■ **TASK OBJECTIVE**
Show every line below where "shown" appears.

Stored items

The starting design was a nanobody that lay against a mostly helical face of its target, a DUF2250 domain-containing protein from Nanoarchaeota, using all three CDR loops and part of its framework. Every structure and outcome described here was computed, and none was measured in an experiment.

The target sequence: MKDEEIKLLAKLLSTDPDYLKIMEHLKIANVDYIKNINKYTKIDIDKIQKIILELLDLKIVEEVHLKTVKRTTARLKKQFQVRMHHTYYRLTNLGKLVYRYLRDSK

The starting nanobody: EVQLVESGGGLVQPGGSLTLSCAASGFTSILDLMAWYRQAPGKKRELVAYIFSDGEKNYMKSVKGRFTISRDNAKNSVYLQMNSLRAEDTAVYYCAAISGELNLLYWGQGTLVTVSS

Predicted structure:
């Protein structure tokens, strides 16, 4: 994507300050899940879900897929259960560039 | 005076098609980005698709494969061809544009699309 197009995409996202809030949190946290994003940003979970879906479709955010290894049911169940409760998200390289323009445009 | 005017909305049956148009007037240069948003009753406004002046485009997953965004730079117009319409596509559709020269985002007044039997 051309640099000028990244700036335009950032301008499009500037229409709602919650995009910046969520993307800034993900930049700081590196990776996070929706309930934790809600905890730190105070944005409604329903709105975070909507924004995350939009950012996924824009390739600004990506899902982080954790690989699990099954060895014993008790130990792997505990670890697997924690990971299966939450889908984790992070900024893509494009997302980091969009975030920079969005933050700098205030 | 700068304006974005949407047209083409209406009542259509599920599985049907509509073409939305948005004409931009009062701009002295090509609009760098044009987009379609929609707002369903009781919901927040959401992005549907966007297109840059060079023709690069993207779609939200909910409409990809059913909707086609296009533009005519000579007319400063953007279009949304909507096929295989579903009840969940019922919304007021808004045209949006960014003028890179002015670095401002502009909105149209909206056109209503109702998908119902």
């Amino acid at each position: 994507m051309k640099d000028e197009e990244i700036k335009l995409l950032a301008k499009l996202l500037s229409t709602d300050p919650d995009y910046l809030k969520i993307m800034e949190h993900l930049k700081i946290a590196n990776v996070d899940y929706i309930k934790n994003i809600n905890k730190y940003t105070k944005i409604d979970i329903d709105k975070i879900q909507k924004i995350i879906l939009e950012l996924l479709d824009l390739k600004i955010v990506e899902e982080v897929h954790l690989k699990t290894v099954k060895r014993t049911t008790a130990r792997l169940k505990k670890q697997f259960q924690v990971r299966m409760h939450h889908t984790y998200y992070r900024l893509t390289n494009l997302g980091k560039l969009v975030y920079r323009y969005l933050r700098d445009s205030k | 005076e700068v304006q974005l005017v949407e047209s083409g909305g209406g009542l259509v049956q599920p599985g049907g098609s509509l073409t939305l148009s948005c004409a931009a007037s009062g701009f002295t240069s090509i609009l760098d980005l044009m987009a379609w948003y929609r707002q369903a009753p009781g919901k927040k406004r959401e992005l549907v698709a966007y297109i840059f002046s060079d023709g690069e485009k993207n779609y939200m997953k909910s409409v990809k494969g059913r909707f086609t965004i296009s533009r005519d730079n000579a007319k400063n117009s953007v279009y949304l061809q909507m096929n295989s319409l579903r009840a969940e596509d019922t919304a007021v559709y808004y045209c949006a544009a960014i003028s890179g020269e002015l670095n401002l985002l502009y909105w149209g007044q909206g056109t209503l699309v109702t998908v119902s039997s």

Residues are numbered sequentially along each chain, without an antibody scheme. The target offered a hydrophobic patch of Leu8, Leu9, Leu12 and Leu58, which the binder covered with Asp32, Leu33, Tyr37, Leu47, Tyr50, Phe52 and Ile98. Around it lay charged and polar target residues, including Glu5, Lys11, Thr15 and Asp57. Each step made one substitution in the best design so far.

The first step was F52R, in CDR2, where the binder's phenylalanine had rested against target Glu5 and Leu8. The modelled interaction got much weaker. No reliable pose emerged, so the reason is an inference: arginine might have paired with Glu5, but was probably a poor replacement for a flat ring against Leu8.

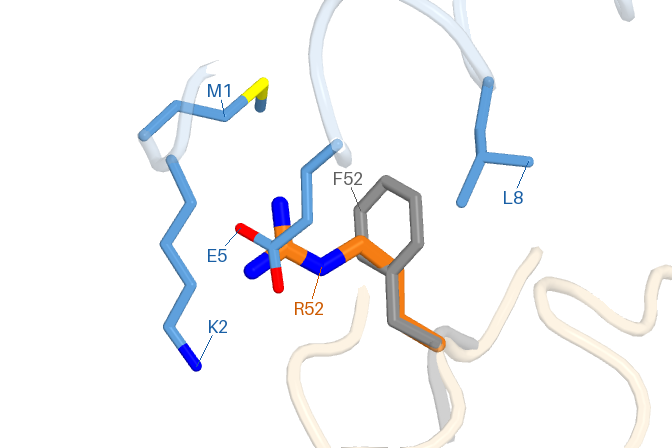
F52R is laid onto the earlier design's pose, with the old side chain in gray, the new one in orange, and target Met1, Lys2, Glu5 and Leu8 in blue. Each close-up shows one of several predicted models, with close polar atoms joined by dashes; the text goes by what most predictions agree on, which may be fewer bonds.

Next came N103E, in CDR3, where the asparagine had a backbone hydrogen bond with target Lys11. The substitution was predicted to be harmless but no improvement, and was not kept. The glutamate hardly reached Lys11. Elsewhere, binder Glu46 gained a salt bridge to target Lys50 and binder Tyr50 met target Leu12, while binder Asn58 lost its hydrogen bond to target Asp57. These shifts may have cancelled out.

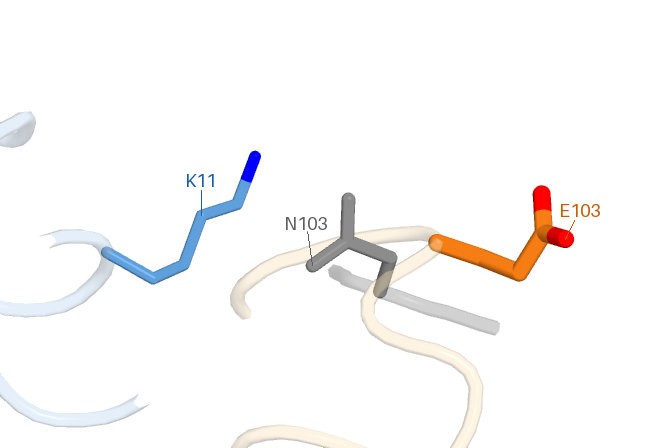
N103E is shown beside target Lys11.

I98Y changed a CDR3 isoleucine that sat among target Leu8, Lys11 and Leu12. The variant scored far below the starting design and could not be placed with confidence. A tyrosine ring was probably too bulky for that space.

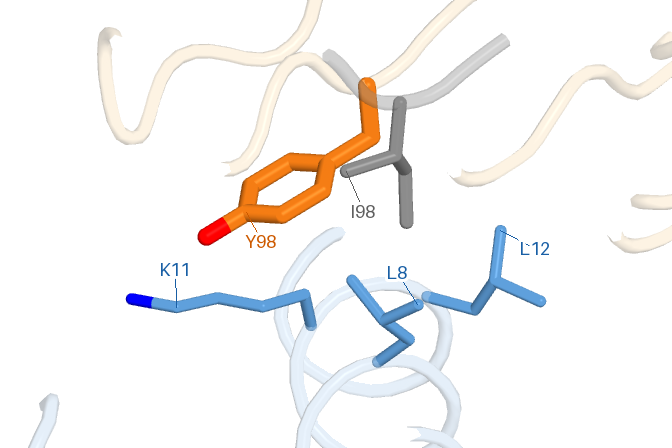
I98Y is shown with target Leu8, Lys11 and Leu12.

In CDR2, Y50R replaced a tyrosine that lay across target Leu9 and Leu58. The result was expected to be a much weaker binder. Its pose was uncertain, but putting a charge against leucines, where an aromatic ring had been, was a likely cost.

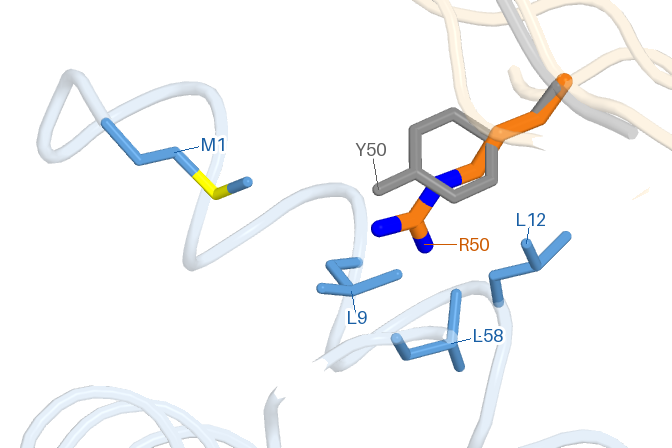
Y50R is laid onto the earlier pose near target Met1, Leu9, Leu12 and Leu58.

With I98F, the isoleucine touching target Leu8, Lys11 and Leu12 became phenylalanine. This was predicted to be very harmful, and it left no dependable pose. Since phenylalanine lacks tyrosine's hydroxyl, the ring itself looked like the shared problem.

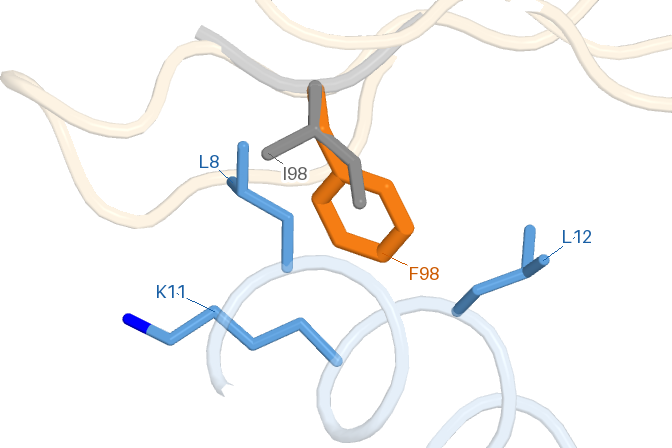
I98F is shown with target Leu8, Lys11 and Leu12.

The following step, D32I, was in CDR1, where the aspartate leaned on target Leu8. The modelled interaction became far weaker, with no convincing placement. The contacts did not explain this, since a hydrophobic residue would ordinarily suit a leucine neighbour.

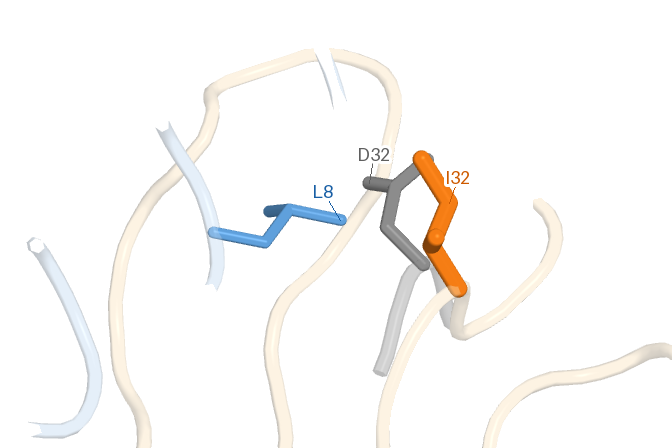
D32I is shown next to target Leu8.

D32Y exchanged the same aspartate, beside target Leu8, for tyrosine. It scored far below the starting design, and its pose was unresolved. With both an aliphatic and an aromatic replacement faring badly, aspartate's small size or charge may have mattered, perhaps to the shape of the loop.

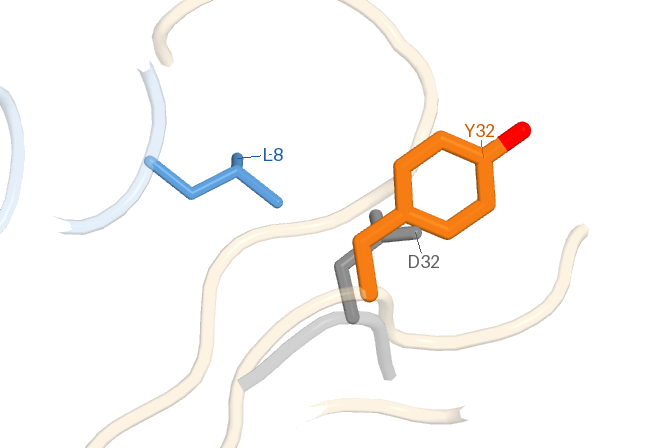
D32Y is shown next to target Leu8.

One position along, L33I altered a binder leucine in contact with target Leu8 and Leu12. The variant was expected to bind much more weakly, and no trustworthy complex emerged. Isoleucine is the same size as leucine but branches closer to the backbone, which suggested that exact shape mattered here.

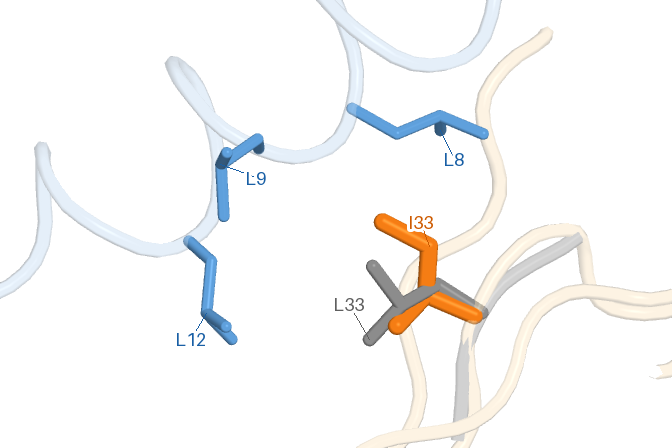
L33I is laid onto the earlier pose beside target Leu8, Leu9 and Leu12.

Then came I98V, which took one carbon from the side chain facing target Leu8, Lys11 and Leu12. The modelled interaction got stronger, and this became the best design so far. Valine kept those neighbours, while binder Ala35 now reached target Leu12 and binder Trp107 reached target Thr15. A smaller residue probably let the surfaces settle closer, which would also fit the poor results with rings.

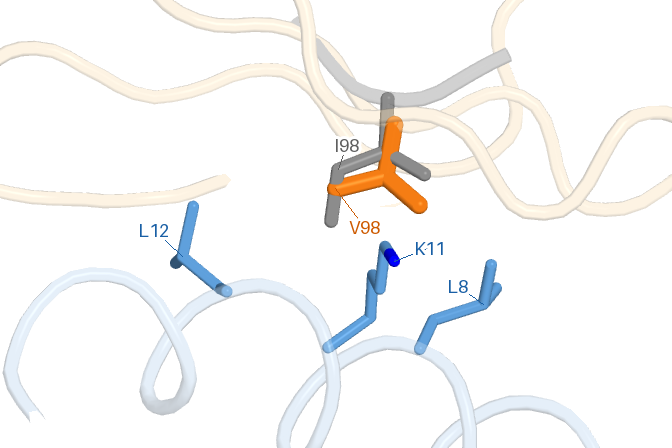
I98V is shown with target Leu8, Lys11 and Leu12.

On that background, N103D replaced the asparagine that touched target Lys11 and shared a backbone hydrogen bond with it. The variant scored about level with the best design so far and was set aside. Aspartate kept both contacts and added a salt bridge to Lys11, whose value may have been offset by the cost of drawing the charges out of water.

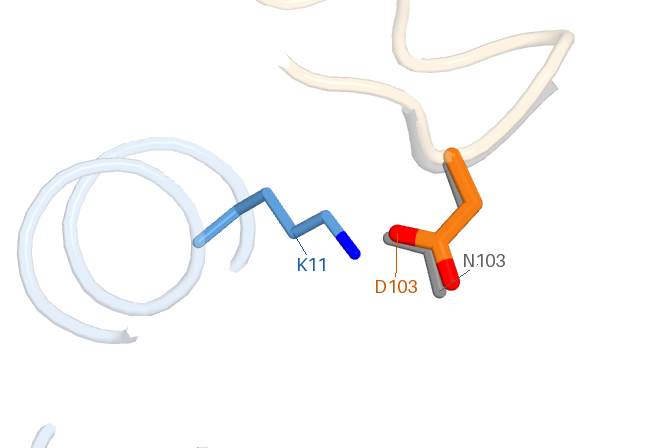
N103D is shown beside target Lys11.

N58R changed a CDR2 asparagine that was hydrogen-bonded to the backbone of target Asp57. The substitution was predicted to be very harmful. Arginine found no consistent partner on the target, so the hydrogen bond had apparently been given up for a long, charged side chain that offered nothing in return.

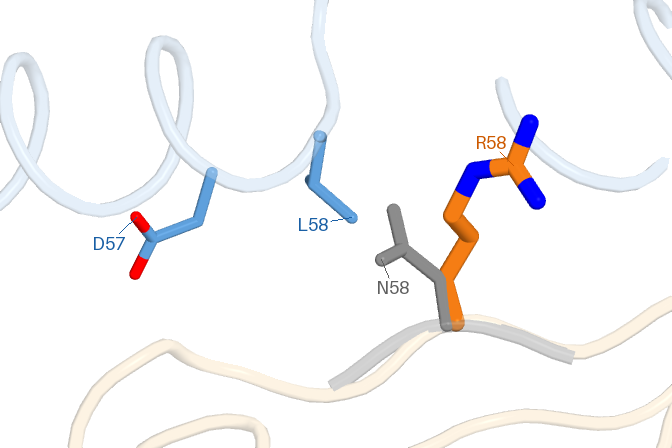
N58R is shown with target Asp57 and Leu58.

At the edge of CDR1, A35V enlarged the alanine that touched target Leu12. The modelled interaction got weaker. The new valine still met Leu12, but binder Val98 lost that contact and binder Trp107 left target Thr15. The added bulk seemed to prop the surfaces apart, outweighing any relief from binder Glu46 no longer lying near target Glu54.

■ **YOUR SOLUTION**
N103E is shown beside target Lys11.
I98Y is shown with target Leu8, Lys11 and Leu12.
I98F is shown with target Leu8, Lys11 and Leu12.
D32I is shown next to target Leu8.
D32Y is shown next to target Leu8.
I98V is shown with target Leu8, Lys11 and Leu12.
N103D is shown beside target Lys11.
N58R is shown with target Asp57 and Leu58.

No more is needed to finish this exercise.